19. Plan training in advance. Never plan on the fly or spur of the moment.

Improvised workouts on the fly, the bain of the careful trainer. I rarely cause an injury, but, generally when I do, this is the reason.

11. Rider control. This one requires several upcoming posts.

A hard drive crashed and I lost my original rules. These above are from memory. Hope I got them all. With these rules I'm now easily able to lay the wood to conventional training, and injuries. But first, I just finished "Seabiscuit", and that's next.

Friday, January 11, 2008

The Jordan Rules


There is a connection between "The Jordan Rules" written by Sam Smith and thoroughbred horse racing, though you might dismiss this due to the menacing cover which looks like anything but Michael Jordan, the basketball player. If I could enlarge this cover you'd see the red sticker in the lower right that reads: "three straight months on the NYT best seller list", giving a clue that it's a good book.

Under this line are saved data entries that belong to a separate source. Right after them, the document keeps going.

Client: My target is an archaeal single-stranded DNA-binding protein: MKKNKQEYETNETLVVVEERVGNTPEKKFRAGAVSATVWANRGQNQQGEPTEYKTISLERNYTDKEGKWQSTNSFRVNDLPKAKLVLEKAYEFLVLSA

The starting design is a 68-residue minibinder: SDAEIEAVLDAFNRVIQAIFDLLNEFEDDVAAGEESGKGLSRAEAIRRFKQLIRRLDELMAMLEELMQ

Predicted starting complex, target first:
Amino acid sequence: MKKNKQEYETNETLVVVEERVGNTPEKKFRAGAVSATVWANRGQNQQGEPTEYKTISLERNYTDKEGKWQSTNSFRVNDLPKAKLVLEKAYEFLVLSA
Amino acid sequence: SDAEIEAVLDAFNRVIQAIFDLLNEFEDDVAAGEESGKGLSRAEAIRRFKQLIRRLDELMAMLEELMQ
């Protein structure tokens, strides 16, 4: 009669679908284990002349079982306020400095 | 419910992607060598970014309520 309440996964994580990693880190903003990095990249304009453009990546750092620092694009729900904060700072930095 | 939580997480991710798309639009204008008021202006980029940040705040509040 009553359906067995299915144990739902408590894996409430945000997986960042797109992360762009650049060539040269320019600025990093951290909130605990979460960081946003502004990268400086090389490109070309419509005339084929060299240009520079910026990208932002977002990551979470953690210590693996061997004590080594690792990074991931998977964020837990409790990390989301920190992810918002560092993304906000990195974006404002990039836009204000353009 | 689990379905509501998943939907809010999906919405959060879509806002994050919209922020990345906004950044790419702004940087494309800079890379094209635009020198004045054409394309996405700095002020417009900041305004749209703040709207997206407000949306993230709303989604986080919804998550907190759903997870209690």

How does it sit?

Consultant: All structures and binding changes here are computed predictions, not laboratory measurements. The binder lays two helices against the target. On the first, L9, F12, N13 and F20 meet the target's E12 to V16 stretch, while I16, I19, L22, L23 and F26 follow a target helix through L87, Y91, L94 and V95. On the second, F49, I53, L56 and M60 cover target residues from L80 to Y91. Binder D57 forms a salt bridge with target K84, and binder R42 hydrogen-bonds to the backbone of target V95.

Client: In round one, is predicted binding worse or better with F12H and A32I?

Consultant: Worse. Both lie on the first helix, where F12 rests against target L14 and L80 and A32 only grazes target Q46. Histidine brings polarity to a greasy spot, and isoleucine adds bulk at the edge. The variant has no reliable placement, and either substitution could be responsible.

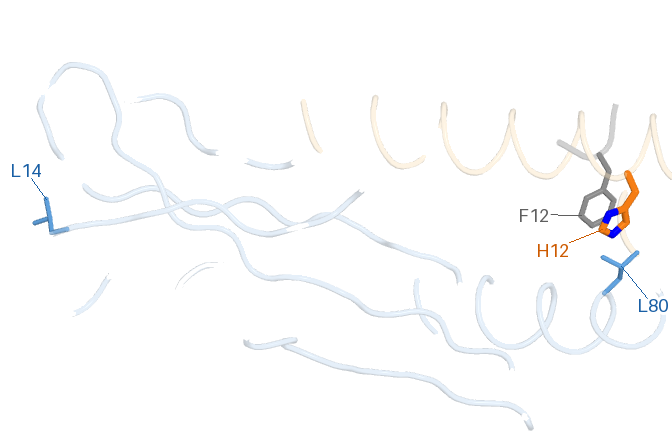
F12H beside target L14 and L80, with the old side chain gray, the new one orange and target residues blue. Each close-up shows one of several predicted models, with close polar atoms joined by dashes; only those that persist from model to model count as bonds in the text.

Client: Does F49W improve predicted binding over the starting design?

But, it's basketball, right, so what do we care? This book came out in 1992 when I was developing my "controlling the variables thing", and, I realized immediately that the author Sam Smith, and myself might be thinking along the same lines.

The Chicago Bulls professional basketball team had won an astounding four straight NBA titles in the late '80s, early '90s.. "The Jordan Rules" follows the team from training camp through the NBA finals for, I believe it was, 1990, and so, if you're wondering how this sort of thing happens, for that season it's all right there in the book.

You may be familiar with the great basketball player Michael Jordan, who was on that team, but the book deals with the whole team, Scottie Pippen, Will Purdue etc., the rotund, non-athletic GM Jerry Krause, and Hall of Fame Coach Phil Jackson. I bought the book thinking I might learn something about how Phil Jackson coaches basketball, and what it takes to win on the basketball court.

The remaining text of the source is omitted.